/---
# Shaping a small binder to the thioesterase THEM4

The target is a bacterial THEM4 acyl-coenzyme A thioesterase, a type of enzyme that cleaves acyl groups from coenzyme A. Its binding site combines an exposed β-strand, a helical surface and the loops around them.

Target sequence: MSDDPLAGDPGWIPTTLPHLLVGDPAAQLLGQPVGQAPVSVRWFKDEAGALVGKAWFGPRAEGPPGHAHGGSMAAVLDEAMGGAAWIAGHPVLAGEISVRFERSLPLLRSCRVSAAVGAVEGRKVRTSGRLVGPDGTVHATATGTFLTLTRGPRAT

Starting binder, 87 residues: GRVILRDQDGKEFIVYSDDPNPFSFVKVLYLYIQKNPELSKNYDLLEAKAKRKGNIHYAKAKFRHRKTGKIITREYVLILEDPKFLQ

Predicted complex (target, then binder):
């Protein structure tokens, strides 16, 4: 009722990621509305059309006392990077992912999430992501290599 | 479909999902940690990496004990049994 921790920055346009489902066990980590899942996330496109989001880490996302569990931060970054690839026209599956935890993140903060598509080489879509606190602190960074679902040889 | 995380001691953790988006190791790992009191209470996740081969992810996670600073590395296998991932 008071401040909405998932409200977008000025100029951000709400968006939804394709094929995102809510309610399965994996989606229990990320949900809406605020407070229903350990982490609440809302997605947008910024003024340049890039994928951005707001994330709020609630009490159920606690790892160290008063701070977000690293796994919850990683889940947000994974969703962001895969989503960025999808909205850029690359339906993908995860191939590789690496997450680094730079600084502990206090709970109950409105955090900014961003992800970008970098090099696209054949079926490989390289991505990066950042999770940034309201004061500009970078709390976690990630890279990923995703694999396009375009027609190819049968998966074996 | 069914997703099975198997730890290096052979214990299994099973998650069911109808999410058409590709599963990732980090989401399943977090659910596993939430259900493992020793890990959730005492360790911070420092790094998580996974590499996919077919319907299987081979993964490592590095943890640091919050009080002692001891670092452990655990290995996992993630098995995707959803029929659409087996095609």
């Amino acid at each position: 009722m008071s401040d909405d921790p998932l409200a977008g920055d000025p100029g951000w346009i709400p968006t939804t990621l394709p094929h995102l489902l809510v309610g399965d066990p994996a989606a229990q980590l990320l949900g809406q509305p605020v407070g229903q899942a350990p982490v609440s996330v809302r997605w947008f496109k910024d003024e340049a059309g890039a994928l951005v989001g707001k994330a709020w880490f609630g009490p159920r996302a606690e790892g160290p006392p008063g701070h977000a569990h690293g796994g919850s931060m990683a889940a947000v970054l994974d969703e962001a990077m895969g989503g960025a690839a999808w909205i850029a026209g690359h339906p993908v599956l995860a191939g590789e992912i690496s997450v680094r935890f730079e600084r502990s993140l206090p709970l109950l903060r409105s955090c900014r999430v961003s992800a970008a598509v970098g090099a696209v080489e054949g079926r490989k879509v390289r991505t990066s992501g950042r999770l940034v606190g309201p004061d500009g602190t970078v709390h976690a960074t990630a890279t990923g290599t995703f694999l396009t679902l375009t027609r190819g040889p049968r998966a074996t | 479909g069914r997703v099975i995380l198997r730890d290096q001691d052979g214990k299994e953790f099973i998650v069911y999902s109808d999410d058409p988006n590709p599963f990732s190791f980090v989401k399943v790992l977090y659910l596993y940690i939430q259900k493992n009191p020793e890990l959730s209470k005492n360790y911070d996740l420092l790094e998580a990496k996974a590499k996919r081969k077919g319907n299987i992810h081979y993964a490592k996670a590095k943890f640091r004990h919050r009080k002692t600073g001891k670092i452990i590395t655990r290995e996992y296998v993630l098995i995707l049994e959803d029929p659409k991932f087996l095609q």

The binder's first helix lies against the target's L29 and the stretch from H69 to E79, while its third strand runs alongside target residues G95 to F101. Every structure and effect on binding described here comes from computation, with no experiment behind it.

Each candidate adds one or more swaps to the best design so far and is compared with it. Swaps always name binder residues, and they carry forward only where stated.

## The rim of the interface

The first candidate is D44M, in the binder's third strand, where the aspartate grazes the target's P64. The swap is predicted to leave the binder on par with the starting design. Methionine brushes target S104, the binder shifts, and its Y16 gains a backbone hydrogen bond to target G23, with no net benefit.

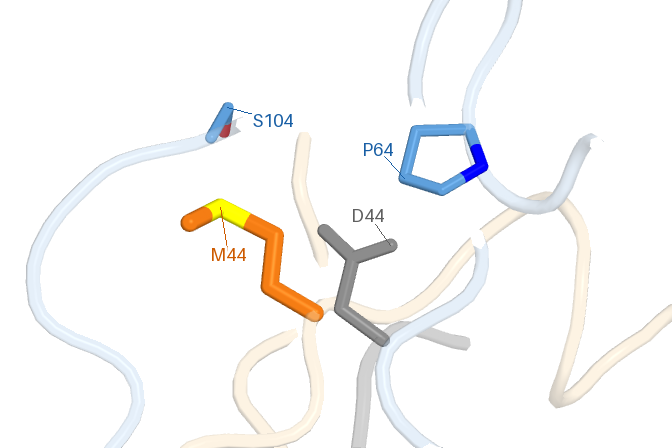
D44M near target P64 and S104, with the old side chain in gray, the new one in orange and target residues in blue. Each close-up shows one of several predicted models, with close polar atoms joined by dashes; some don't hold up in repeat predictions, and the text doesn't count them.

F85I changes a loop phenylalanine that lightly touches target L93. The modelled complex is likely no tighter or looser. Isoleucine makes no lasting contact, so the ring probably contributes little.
\---
### EXERCISE GOAL:
What lines of the listing above hold "from"? Copy all of them.

### TASK ANSWER:
The target is a bacterial THEM4 acyl-coenzyme A thioesterase, a type of enzyme that cleaves acyl groups from coenzyme A. Its binding site combines an exposed β-strand, a helical surface and the loops around them.
The binder's first helix lies against the target's L29 and the stretch from H69 to E79, while its third strand runs alongside target residues G95 to F101. Every structure and effect on binding described here comes from computation, with no experiment behind it.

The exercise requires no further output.